TASK TO CARRY OUT: Search the data for the string "cannot" and gather each line it is in.

MATERIAL SHOWN:
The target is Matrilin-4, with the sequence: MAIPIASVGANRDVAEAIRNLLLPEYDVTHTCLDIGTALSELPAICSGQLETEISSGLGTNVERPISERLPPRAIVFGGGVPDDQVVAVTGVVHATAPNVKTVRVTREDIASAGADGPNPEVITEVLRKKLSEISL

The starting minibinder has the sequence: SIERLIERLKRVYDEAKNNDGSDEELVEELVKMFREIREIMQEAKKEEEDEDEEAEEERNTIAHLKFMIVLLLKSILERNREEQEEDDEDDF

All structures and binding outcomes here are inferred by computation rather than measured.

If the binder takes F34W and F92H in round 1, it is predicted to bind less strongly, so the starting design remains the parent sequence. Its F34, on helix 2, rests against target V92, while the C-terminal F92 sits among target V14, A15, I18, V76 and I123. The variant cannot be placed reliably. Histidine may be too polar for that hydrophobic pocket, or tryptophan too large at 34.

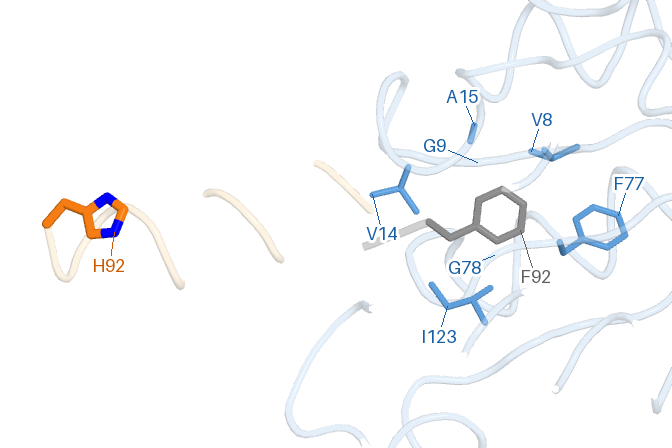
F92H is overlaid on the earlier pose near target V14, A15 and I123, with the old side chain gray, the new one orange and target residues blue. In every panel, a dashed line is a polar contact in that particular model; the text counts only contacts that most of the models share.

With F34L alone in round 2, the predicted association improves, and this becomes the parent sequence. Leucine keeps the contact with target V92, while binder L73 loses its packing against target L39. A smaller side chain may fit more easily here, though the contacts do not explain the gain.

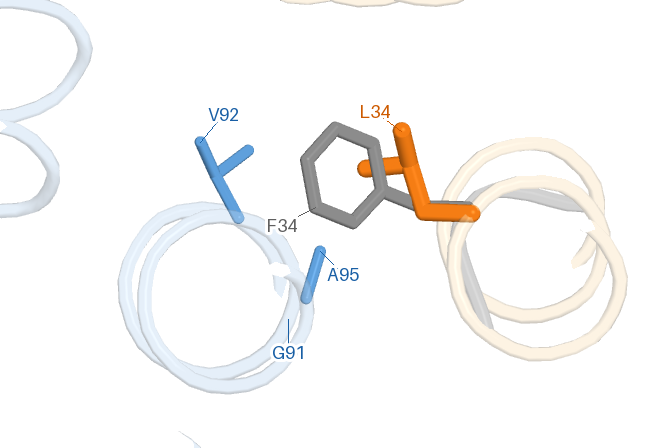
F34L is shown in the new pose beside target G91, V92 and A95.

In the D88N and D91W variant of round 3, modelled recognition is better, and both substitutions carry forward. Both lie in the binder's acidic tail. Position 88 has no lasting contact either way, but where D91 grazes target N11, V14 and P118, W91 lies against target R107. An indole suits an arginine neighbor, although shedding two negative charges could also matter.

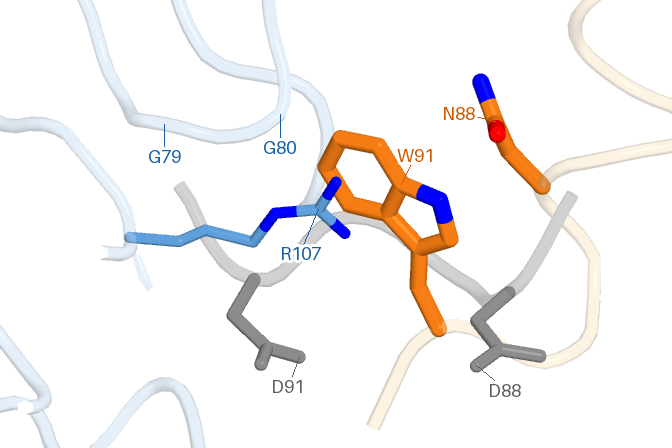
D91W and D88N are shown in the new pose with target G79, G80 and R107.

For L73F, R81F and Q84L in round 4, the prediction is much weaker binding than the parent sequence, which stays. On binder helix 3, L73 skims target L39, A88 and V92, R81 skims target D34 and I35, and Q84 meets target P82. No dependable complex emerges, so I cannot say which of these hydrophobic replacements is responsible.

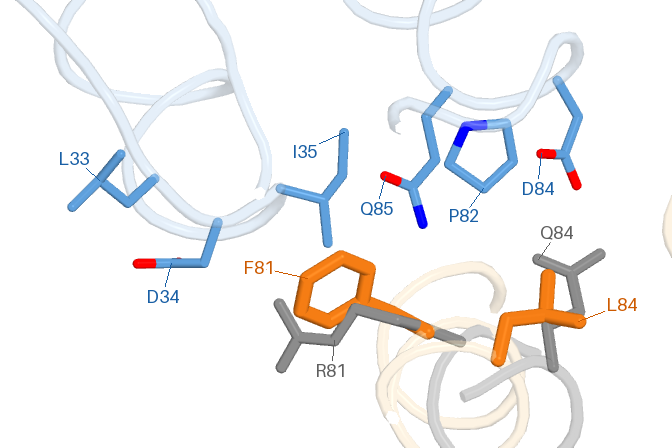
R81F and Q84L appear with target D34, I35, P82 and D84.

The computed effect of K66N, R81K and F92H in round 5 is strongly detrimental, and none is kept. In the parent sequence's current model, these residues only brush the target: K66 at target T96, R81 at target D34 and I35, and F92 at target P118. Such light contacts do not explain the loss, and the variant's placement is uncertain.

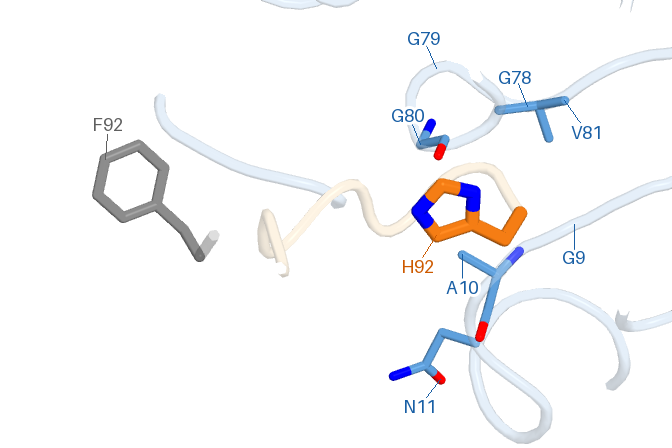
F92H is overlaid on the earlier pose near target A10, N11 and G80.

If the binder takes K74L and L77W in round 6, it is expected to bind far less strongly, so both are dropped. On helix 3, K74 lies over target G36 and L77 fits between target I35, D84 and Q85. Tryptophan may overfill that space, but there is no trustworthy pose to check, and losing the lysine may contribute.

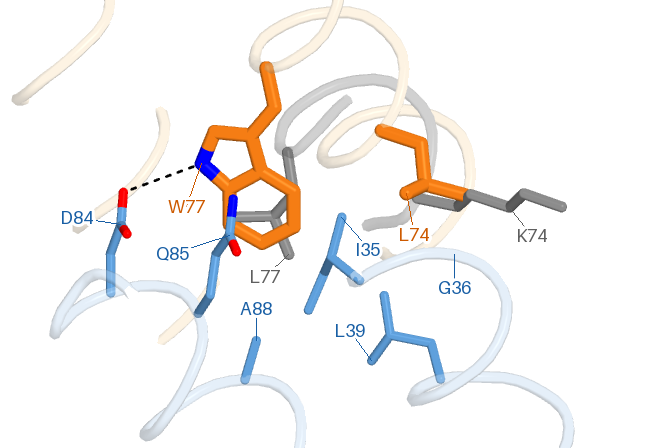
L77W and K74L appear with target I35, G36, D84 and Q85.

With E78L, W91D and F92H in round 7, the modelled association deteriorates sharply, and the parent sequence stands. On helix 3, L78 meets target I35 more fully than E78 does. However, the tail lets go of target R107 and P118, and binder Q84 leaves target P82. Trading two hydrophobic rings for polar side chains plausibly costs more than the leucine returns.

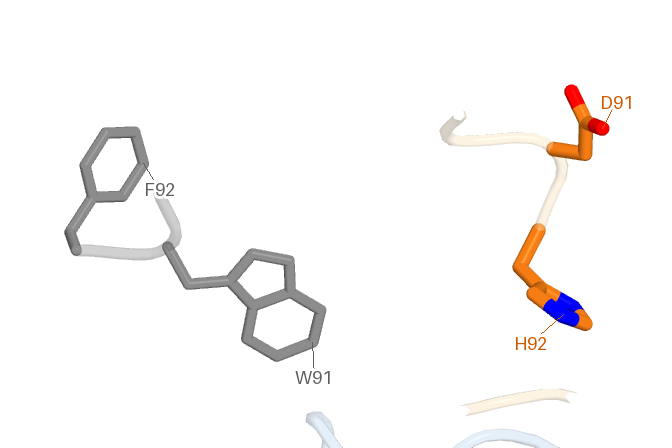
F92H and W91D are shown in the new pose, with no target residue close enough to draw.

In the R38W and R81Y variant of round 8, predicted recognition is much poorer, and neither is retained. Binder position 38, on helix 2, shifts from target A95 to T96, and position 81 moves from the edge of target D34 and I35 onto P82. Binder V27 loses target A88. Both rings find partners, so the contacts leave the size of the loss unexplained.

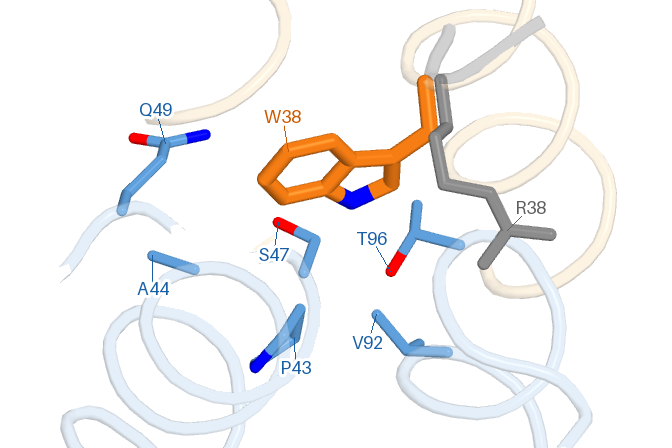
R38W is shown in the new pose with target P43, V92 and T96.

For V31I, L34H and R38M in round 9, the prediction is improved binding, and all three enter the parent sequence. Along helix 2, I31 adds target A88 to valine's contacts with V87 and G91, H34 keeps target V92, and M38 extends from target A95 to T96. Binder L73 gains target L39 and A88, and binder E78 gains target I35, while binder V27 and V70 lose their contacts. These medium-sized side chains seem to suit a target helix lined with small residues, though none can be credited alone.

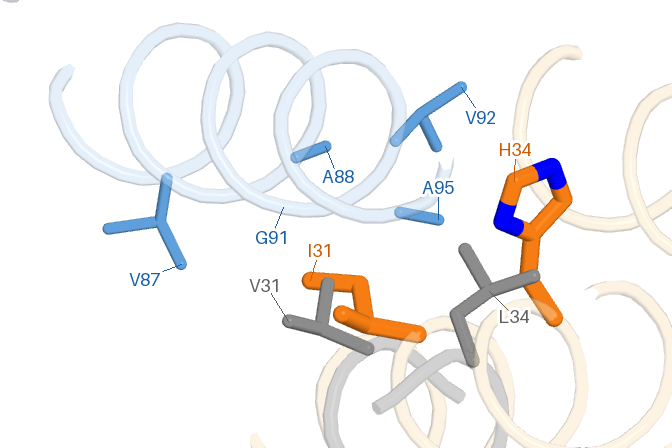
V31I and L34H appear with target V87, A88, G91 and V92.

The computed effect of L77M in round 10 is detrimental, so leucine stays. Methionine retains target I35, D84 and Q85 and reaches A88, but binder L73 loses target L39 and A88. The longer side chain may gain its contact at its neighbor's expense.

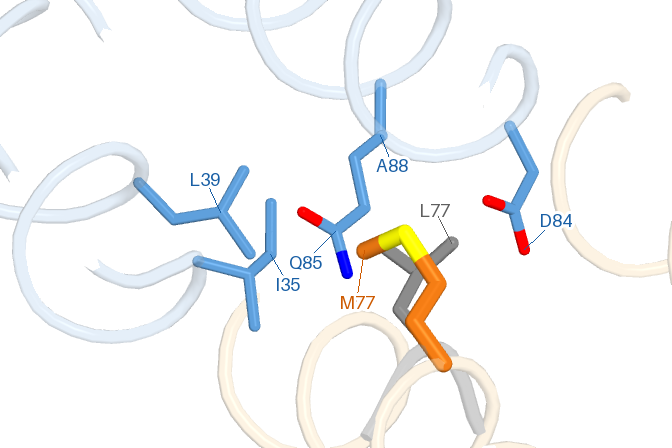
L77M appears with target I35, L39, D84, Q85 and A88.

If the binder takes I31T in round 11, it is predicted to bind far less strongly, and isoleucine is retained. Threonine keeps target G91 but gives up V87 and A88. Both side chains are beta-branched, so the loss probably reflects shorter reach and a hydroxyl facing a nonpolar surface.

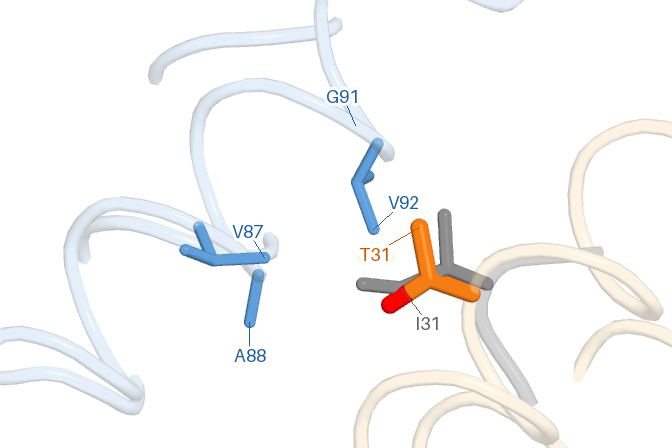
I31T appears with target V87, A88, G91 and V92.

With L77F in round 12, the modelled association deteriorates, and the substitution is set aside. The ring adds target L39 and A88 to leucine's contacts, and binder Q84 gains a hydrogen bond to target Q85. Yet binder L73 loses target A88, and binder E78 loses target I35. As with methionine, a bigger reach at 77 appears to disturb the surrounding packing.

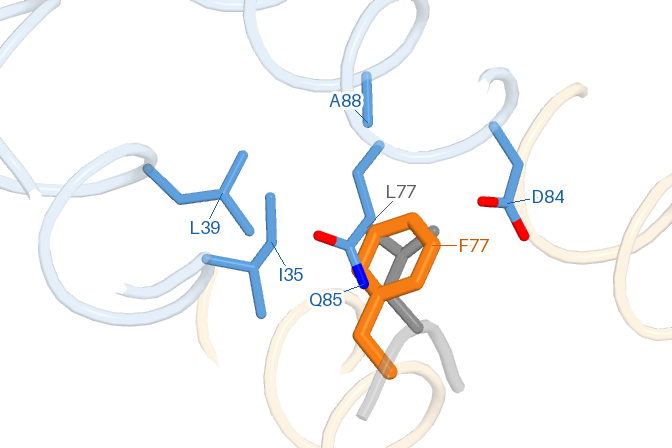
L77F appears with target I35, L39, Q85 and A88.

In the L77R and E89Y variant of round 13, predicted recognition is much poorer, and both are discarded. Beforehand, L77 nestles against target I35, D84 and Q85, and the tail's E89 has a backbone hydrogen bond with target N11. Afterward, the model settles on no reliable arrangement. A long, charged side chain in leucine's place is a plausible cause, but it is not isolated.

RESULT FOR THIS EXERCISE:
If the binder takes F34W and F92H in round 1, it is predicted to bind less strongly, so the starting design remains the parent sequence. Its F34, on helix 2, rests against target V92, while the C-terminal F92 sits among target V14, A15, I18, V76 and I123. The variant cannot be placed reliably. Histidine may be too polar for that hydrophobic pocket, or tryptophan too large at 34.
For L73F, R81F and Q84L in round 4, the prediction is much weaker binding than the parent sequence, which stays. On binder helix 3, L73 skims target L39, A88 and V92, R81 skims target D34 and I35, and Q84 meets target P82. No dependable complex emerges, so I cannot say which of these hydrophobic replacements is responsible.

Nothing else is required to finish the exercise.